The two made it their goal to reverse this by taking the levels below 7.8 mmol/L.
In May 2022, he transitioned to running from walking. By this time, his gut and pulmonary health had significantly improved, and he could take a five-kilometre run three times a week without a struggle.
“Walking 5,000 steps daily seemed difficult at first, both physically and mentally. I worried about how people would perceive a grown man like me walking on the road panting and sweating,” he says.
Great improvement
By December, he weighed 89 kilos and his sugar level was reading at 4.6mmol/L. Beyond physiological and physical gains, Denis and Ajuth both concur that their self-confidence has greatly improved.
“I am more focused on my goals, working better in a high-pressure job, I have a better swing at the golf course, and best of all, I sleep better. All these can be attributed to how I feel about myself after my body transformation.” Denis says.
“I fit better into dresses I couldn’t before, and my esteem is at an all-time high,” says Ajuth.
Philip says sedentary lifestyles and diets high in sugar and fat are the main contributors to not just weight gain but also some non-communicable diseases.
The clinical nutritionist who has attended to hundreds of patients for more than 12 years, adds, “Other factors like age, gender, and health status are also determinants of one’s body weight. It is important to say that a leaner body is not a sure indicator of good health. The excess storage of unutilised fats leads to weight gain, which people describe as fat. It is common to be concerned about an increase in your body weight.

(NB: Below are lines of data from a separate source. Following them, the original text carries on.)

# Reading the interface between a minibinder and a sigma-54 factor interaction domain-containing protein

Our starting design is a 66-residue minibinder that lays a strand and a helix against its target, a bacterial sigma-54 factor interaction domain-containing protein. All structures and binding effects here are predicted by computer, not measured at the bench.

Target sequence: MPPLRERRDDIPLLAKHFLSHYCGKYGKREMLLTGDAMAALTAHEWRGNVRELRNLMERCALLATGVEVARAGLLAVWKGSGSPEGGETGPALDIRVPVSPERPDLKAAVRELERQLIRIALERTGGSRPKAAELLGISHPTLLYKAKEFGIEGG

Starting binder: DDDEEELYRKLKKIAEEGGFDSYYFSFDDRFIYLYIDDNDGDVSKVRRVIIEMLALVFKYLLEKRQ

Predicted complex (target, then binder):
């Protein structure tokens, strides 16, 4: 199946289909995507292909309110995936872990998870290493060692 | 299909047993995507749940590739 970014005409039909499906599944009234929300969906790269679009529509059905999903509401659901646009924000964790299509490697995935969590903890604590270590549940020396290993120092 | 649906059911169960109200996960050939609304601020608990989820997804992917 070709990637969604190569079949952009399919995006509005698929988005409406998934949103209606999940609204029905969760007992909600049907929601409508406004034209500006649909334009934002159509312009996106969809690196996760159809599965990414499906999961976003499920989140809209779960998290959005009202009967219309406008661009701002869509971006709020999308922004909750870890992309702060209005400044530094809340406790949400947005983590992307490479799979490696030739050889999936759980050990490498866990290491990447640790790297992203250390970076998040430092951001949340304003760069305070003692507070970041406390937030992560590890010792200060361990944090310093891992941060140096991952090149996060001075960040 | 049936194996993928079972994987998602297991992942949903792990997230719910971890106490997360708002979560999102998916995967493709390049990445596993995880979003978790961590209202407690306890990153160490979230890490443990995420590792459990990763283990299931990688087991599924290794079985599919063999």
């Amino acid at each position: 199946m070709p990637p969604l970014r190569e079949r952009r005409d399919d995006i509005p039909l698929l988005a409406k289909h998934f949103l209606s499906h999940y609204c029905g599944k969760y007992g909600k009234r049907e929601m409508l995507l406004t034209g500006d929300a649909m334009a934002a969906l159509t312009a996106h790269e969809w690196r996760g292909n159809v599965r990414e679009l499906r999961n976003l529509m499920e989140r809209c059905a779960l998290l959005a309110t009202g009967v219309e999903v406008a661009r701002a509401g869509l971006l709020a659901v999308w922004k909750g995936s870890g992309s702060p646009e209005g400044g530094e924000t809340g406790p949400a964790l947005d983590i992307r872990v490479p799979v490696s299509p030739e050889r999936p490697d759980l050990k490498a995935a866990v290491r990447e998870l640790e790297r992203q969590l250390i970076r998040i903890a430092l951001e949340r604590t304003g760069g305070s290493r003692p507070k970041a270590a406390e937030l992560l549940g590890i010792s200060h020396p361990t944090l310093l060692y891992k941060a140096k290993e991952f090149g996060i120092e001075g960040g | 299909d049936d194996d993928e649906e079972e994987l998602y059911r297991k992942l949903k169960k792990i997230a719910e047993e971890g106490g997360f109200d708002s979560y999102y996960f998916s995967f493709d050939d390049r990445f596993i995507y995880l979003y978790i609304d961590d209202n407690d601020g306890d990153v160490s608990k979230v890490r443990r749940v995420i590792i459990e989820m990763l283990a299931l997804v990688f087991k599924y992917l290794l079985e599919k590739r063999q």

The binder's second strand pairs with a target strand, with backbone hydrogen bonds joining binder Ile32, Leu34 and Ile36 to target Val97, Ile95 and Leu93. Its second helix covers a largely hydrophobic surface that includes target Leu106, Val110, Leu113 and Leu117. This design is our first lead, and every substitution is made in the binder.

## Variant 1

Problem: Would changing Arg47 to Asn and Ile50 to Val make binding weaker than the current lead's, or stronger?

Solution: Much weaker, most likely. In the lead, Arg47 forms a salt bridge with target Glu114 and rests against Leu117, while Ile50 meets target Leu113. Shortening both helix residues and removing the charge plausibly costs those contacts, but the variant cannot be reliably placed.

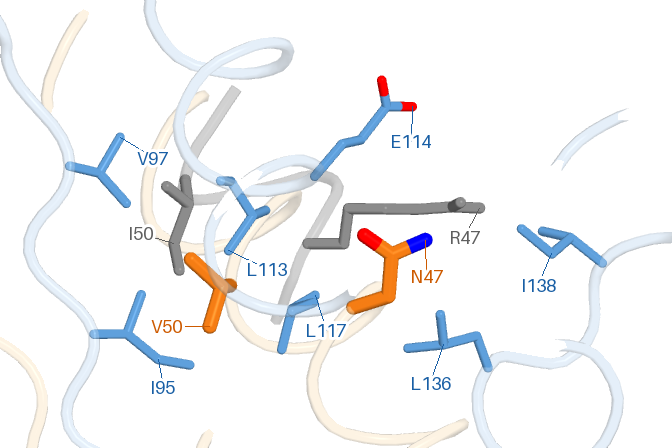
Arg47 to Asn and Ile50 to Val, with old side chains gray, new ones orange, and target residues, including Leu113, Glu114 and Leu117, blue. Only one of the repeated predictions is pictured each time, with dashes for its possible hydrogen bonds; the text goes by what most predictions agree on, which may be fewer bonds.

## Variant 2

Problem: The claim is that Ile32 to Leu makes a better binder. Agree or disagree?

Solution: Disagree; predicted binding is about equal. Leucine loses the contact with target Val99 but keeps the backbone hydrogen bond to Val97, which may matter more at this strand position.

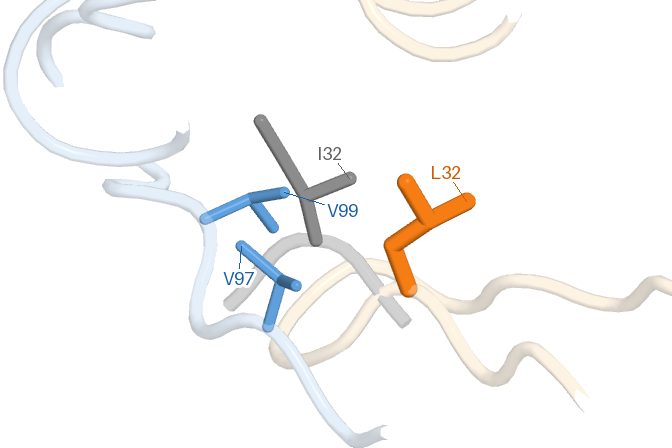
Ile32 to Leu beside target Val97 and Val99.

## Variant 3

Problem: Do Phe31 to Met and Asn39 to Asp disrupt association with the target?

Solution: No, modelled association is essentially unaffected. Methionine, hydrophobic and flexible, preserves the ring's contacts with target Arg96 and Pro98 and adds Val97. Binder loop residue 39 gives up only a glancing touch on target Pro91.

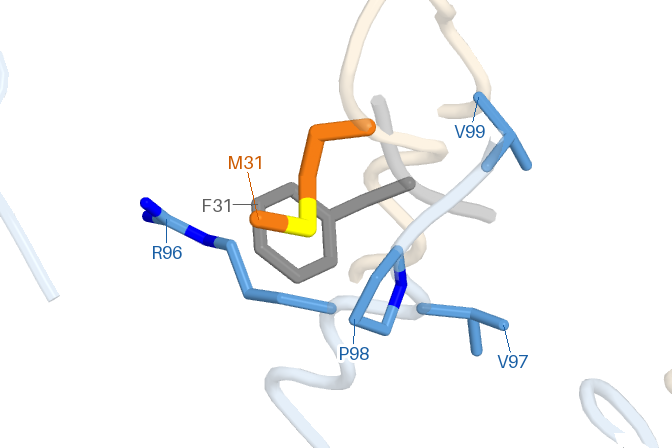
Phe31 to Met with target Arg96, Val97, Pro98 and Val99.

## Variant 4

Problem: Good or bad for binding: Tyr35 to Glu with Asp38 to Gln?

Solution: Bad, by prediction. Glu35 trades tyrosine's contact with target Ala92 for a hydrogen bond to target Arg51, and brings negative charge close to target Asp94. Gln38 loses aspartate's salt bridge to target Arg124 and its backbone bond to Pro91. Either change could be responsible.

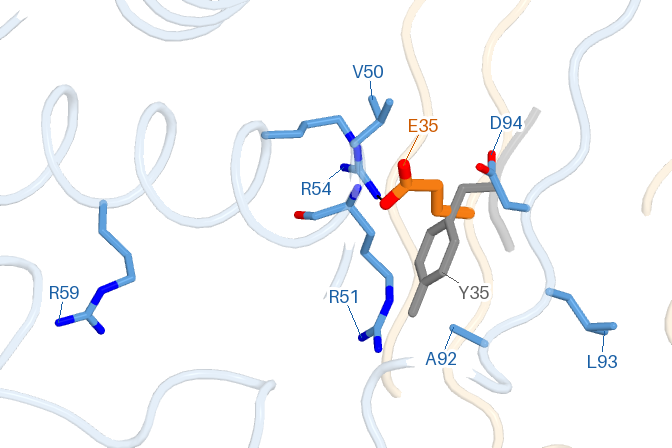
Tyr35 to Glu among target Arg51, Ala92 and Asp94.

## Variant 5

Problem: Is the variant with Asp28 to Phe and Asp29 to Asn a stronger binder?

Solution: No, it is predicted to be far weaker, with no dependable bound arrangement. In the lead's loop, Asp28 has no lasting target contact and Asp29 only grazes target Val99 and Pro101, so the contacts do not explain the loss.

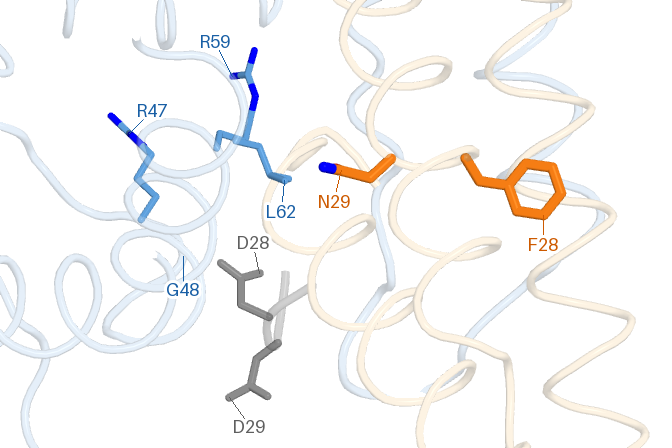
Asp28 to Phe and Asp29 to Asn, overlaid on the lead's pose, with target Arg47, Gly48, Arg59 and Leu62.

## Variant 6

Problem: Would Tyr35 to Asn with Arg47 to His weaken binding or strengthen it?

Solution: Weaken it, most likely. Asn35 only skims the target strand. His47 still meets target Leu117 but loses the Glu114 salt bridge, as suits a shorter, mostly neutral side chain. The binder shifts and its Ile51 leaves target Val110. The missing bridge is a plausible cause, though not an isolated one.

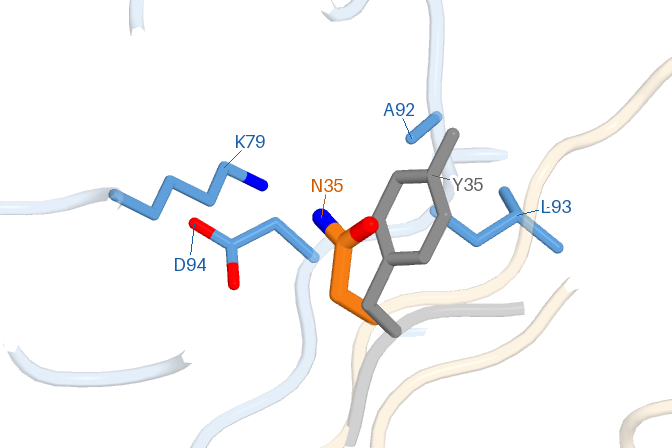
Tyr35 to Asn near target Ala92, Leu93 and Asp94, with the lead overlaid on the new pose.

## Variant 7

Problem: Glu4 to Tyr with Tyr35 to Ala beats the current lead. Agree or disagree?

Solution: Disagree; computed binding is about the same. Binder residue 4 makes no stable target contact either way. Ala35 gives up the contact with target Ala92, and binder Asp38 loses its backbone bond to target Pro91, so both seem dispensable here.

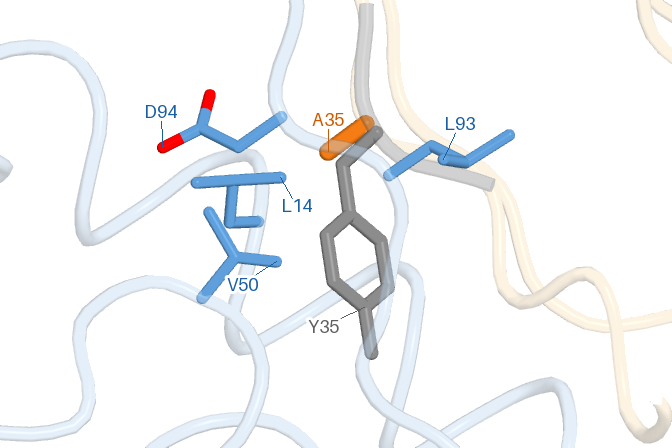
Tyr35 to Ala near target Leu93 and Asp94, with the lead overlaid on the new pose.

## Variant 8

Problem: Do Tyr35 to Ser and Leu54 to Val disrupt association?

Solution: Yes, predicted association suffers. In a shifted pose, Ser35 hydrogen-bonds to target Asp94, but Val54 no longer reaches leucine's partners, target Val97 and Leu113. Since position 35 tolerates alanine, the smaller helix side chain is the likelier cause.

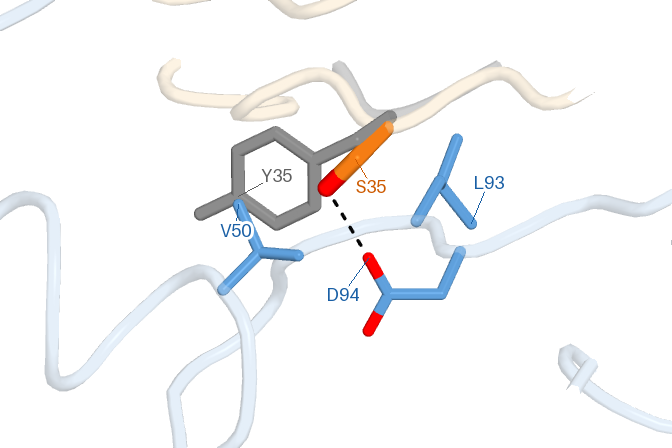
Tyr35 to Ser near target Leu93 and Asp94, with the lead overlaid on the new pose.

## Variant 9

It is prudent, however, that, before one embarks on a weight loss journey and/or a change in diet, they need a full nutritional assessment to first establish if they need to lose weight and secondly to create the best arrangement that suits them. Many people pick on a habit because they see it in other people. However, healthy living is never linear and what works for one person might not work for another.”
Goal-setting
Goal-setting at the start of one’s journey helps in mapping out key indicators to look out for as well as tracking progress.
Understanding the motivation behind the efforts one is employing can be one’s true north as Philip explains.
“One has to know if they are doing it to solve an existing issue or to avert a possible one. After that reconciliation, one can embark on targeted results upon the advice of a professional,” he says.
These successes, however, have not been easy to achieve.
“I have had cheat weeks when I just want to eat cake. Now that I am wiser, I know how to control my cravings and how to pay for them when I fall,” says Ajuth. For Denis, he has had to abandon a lifestyle he once was so fond of.